Эти размышления продолжались недолго. Один из тех, кто ждал вместе с ним, после приятельского приветствия маршала Куарезме стал разглядывать этого молчаливого невысокого человека в пенсне, затем поднялся и направился в его сторону. Подойдя совсем близко, он заговорил с Куарезмой так, словно выдавал страшную тайну:
— Они встретятся с Кабокло… Вы давно его знаете, майор?
Куарезма ответил, незнакомец задал ему еще один вопрос; но в этот момент президент, наконец, оказался один, и Куарезма приблизился к нему.
— Ну что, Куарезма? — спросил Флориано.
— Я предлагаю Вашему превосходительству свои ничтожные услуги.
Президент оглядел стоящего перед ним человечка, выдавил из себя улыбку — правда, приветливую и не лишенную удовлетворения. Он еще раз уверился в своей популярности и, может быть, увидел в этом подтверждение своей правоты.
— Очень благодарен тебе… Где ты сейчас? Я слышал, ты оставил службу в Арсенале.
Флориано отличался тем, что хорошо запоминал лица, имена, должности и жизненные обстоятельства своих подчиненных. В нем проглядывало нечто азиатское: жестокость и одновременно — отеческая забота.
Куарезма рассказал о своей жизни и воспользовался случаем, чтобы поговорить об аграрных законах, о мерах, призванных облегчить ведение сельского хозяйства и возродить его на новых основаниях. Маршал рассеянно слушал; в уголке его рта образовалась складка — признак скуки.

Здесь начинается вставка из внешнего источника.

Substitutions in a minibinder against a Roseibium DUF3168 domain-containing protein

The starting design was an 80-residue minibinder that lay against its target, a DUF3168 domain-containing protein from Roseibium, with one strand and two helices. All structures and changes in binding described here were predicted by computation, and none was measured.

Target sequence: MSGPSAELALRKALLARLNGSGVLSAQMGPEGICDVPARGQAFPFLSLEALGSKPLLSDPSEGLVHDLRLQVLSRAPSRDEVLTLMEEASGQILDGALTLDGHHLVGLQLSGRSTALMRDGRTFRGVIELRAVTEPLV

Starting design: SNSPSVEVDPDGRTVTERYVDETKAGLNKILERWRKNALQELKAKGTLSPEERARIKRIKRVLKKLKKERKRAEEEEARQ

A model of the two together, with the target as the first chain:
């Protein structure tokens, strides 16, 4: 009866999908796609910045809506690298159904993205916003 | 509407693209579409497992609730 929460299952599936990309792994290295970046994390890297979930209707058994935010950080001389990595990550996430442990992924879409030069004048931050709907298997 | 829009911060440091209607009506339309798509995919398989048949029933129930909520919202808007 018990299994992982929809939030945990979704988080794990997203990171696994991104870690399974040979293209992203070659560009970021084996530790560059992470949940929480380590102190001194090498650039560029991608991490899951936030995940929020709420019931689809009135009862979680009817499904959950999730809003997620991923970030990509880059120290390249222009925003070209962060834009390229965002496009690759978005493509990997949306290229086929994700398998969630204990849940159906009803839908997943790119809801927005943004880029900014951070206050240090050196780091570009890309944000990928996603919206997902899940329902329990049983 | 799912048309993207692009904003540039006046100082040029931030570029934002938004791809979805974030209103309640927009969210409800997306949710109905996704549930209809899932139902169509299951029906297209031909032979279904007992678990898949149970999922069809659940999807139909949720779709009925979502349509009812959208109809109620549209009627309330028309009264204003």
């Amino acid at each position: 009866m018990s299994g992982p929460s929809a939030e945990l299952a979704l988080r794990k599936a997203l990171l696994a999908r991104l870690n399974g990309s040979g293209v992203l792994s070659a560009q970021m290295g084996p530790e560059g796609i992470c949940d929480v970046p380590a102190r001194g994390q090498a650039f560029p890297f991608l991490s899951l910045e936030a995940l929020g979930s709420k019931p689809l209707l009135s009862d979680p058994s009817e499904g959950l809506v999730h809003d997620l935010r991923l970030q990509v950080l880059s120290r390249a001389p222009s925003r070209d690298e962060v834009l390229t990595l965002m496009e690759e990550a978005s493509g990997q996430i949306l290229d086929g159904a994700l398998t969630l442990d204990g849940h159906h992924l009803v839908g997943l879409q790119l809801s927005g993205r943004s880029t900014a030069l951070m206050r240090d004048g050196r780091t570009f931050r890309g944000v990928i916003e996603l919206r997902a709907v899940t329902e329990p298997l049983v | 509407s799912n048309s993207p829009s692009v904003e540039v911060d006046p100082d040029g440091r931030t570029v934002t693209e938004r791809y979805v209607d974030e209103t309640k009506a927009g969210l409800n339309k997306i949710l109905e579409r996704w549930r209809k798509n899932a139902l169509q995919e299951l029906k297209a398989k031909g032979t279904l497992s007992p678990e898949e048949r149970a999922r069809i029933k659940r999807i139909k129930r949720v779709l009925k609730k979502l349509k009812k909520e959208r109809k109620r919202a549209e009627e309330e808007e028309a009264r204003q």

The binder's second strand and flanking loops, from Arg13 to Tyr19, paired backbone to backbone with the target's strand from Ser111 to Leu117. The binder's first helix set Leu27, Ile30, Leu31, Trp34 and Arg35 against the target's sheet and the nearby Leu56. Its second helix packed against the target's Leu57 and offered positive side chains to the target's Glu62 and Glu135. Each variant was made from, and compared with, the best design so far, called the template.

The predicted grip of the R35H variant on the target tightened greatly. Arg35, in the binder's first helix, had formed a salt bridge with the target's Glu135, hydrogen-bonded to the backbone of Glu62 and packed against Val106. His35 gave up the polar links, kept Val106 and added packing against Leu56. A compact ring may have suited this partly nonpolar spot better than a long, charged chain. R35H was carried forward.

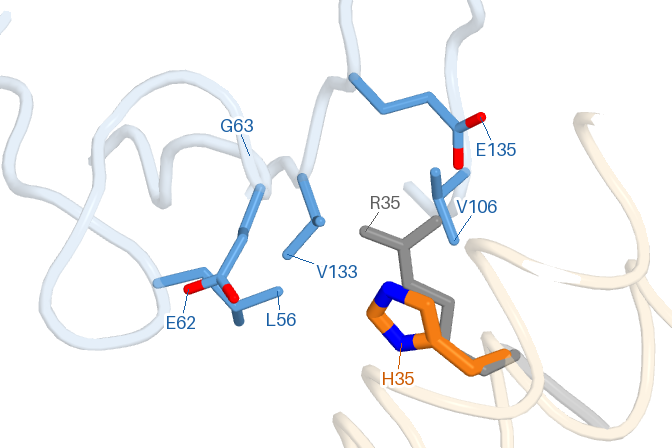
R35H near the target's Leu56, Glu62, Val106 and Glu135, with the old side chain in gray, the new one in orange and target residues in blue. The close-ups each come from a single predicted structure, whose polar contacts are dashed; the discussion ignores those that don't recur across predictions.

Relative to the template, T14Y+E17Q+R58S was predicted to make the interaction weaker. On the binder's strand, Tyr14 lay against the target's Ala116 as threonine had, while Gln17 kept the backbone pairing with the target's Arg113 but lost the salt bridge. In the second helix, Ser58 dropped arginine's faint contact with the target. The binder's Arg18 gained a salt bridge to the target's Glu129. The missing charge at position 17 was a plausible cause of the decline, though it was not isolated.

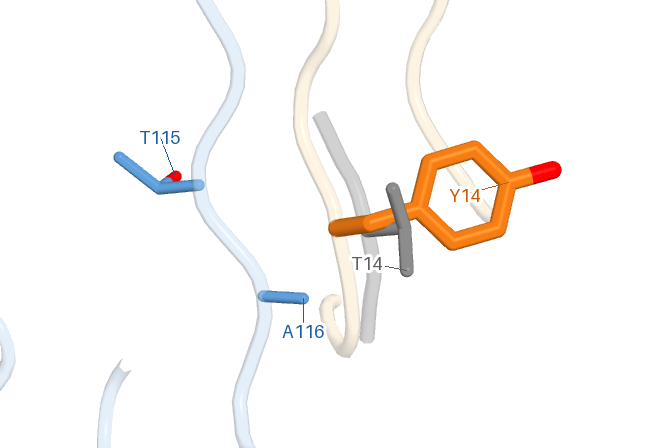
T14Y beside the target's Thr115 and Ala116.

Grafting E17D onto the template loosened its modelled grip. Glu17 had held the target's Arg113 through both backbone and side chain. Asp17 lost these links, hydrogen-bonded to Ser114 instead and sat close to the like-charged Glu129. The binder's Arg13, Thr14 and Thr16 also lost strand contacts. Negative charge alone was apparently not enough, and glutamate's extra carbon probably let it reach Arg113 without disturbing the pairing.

— Более того, я привез Вашему превосходительству эту памятную записку…
Президент взмахнул рукой в знак недовольства — «не надоедайте мне» или близко к этому — и лениво сказал Куарезме:
— Оставь ее здесь.
Майор положил рукопись на стол. Диктатор тут же обратился к другому собеседнику, который только что оказался рядом с ним:
— Как дела, Бустаманте? Набираешь батальон?
Тот подошел еще ближе и ответил неуверенно:
— Набираю, маршал. Нам нужна казарма. Если бы Ваше превосходительство отдало приказ…
— Да, верно. Поговори с Руфино, от моего имени, он сможет все устроить… Нет, лучше дай ему эту записку.
Он оторвал кусок от рукописи Куарезмы и на этом клочке бумаги синим карандашом написал несколько слов для военного министра. Закончив, он небрежно произнес:
— Куарезма, я порвал твое сочинение… Не обижайся: это первая страница, там ничего не написано.
Майор подтвердил, что так и есть. Президент повернулся к Бустаманте:
— Назначаю Куарезму в твой батальон.
Затем он снова обратился к Куарезме:
— Какую должность ты хочешь?
— Я?! — глупо спросил тот.
— Ладно, договоритесь сами.
Оба распрощались с президентом, медленно стали спускаться по ступеням дворца Итамарати и вышли на улицу, так и не сказав друг другу ни слова. Куарезме вдруг стало холодно, хотя день был ясным и теплым. Жизнь города, похоже, не претерпела особых изменений — трамваи, телеги и кареты все так же сновали по улицам; но на лицах горожан читался испуг. В воздухе, казалось, было разлито что-то страшное, угрожавшее всем.
Бустаманте представился: бывший майор Бустаманте, произведенный в подполковники, старый друг маршала, знавший его еще по Парагвайской войне.
— Да мы же знакомы! — вдруг воскликнул он.
Куарезма еще раз взглянул на этого пожилого мулата с темной кожей, длинной пегой бородой и живыми глазами. Нет, встреча с ним не запечатлелась в его памяти.
— Не могу вспомнить… Где мы виделись?